Msx1 is a transcription factor that has been implicated in the regeneration of several tissues (Odelberg et al., 2000; Kumar et al., 2004), and BMP activity can activate Msx1 expression (Suzuki et al., 1997). In amputated tails, the inhibition of BMP by Noggin abolishes Msx1 expression in the neural ampulla of the regeneration bud, suggesting that, in this event, Msx1 also acts downstream of BMP (Beck et al., 2006). To determine whether Msx1 can recapitulate BMP function, investigators induced the expression of a hyper-activated Msx1 transgene in tails cut during the refractory period (Beck et al., 2003).

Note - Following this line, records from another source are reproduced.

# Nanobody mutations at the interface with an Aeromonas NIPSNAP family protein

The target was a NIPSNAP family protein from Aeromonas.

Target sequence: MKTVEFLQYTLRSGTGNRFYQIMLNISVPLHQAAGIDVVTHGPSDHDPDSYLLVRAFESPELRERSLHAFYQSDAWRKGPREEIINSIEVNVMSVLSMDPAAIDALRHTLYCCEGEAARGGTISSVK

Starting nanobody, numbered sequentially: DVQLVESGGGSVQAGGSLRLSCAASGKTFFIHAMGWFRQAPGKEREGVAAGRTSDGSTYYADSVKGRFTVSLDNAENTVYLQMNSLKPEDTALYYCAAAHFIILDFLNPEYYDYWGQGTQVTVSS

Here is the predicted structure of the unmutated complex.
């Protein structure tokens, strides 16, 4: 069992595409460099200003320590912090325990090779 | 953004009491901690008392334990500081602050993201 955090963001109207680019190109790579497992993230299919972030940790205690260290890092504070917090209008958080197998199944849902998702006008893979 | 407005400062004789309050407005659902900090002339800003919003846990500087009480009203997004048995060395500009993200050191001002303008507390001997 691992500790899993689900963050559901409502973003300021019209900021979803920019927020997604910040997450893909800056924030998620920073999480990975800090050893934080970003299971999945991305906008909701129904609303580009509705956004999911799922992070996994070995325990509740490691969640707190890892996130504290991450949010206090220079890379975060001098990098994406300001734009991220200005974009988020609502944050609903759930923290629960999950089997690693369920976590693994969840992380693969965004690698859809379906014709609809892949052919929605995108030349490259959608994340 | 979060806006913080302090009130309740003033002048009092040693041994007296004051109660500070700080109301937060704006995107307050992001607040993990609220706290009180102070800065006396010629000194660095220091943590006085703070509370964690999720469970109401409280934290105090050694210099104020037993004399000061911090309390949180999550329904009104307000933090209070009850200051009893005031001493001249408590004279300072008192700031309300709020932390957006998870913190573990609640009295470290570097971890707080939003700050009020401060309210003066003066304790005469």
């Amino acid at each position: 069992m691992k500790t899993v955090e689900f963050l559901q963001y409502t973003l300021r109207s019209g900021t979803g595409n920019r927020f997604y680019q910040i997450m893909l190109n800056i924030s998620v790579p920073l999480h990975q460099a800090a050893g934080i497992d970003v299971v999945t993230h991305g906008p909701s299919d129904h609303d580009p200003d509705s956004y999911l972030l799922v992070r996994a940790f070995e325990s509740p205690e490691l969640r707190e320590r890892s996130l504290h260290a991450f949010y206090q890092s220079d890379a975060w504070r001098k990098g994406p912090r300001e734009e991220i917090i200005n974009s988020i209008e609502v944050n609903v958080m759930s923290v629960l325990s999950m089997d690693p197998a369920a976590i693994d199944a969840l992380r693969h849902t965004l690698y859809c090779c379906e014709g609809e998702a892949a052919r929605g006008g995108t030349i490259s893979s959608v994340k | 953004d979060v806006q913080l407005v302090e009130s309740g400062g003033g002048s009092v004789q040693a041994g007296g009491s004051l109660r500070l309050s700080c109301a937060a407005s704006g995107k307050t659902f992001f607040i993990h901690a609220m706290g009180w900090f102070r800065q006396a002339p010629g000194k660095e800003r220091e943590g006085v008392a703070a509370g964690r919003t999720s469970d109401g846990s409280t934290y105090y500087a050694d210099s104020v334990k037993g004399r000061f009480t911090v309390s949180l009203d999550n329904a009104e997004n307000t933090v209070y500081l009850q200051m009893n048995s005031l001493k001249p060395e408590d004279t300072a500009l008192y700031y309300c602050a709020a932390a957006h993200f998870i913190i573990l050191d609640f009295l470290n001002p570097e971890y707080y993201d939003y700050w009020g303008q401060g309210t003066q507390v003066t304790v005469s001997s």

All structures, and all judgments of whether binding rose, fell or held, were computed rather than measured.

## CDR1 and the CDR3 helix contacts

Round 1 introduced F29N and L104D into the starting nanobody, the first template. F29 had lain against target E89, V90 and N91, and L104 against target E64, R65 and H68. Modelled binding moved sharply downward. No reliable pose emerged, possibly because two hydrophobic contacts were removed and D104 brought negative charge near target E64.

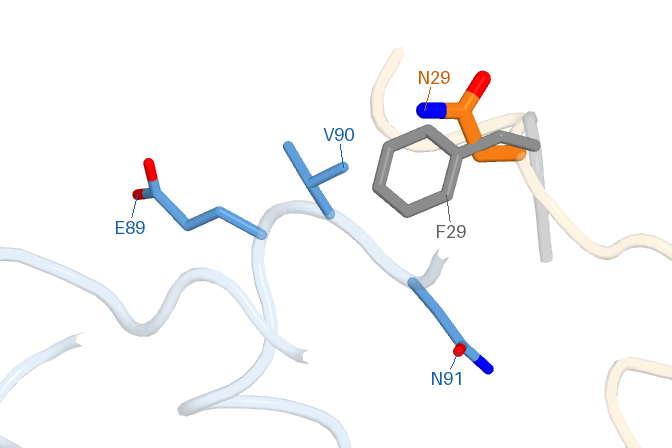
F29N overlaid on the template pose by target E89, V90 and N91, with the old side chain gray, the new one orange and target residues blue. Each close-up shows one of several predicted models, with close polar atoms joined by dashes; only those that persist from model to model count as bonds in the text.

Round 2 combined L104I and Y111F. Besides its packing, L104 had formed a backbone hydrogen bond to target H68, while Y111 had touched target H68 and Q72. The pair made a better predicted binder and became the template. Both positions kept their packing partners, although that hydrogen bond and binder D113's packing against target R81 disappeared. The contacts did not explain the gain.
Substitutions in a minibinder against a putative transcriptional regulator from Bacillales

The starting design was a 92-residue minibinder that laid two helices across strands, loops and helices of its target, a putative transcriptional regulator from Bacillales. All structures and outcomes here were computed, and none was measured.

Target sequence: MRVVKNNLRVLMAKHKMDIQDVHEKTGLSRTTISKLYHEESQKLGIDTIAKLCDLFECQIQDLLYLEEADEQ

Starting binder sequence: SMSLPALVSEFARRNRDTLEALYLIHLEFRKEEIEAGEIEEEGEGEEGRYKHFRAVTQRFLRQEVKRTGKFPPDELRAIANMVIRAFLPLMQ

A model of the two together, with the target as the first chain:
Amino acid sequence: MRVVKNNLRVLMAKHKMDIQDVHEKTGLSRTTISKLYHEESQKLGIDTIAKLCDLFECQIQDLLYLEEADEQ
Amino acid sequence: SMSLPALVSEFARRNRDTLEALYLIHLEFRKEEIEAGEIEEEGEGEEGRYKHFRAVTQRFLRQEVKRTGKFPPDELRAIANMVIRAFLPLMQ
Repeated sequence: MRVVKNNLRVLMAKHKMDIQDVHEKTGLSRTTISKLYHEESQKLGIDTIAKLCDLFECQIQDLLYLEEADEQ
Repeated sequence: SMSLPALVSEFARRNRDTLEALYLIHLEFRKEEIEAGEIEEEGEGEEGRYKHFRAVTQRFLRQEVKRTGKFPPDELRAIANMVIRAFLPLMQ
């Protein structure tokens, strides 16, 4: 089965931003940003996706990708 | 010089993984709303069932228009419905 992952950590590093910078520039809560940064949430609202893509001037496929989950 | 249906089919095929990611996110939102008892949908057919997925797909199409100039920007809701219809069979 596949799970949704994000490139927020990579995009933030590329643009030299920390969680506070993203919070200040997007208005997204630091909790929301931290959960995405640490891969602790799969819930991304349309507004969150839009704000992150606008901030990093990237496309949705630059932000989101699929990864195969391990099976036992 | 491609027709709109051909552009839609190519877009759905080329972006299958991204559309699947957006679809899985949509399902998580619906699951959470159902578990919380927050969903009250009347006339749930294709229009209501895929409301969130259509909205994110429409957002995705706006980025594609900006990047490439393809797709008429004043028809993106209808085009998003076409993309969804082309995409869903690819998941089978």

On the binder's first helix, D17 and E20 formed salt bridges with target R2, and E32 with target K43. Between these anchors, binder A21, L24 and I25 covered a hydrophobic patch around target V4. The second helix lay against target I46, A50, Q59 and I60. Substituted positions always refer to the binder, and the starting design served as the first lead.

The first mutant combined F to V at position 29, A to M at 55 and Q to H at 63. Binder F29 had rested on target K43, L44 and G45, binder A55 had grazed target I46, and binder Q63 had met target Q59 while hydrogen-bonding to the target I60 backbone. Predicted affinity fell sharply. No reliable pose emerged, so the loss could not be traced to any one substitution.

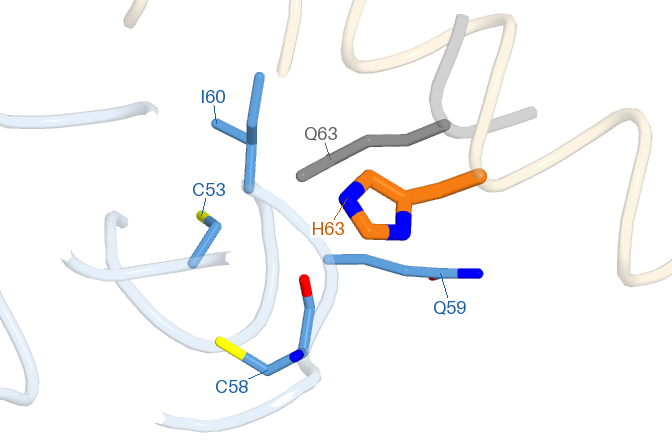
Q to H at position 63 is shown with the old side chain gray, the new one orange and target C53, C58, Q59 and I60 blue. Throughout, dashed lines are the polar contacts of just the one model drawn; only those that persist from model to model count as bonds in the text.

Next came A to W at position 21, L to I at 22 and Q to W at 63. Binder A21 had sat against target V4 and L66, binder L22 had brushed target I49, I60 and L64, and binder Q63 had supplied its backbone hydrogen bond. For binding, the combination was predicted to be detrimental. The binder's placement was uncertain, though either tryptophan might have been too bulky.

Activated Msx1 was able to promote normal regeneration, indicating that its activity can fully substitute for BMP in tail outgrowth, and that it is an important regulator of Xenopus regeneration.

Notch Pathway

The Notch pathway is involved in multiple processes, including proliferation and cell fate specification (Lai, 2004; Bolos et al., 2007; Fiuza and Arias, 2007). Genes involved in the Notch pathway are expressed in the regeneration bud by 24 hpa. Treatment of amputated tails with MG132, an inhibitor that blocks Notch activity, prevents regeneration without affecting overall development (Beck et al., 2003). Furthermore, the presence of MG132 blocks the ability of the activated Alk3 transgene, when expressed, to rescue tail regeneration during the refractory period, showing that Notch likely functions downstream of BMP signaling. By itself, expression of a transgene-containing activated Notch induces incomplete tails during the refractory period, with only notochord and spinal cord present, but missing muscle and fin tissue. Interestingly, Msx1 expression was also not induced. These observations suggest that Notch signaling has a more specific role in driving tail outgrowth downstream of BMP and, by itself, is not sufficient to recapitulate complete regeneration.

Additional Pathways

Recently, 2 additional pathways regulated by BMP signaling have been identified that also are required for regenerative tail outgrowth (Lin and Slack, 2008). Inhibition of FGF signaling either with a chemical inhibitor, SU5402, or by expression of a dominant-negative FGF receptor transgene abolished tail regeneration. Similarly, expression of a transgene, Dkk1, which inhibits Wnt/β-catenin activity, also prevented tail regeneration. Detailed epistasis analyses with chemical inhibitors and induction of transgene expression showed that Wnt activity can regulate FGF expression (Lin and Slack, 2008). However, both of these components appear to act downstream of BMP activity. BMP4 expression is unaltered in SU5402-treated or Dkk1-expressing larvae. However, ectopic expression of the BMP antagonist, Noggin, in amputated tails abolished expression of several members of the FGF and Wnt families.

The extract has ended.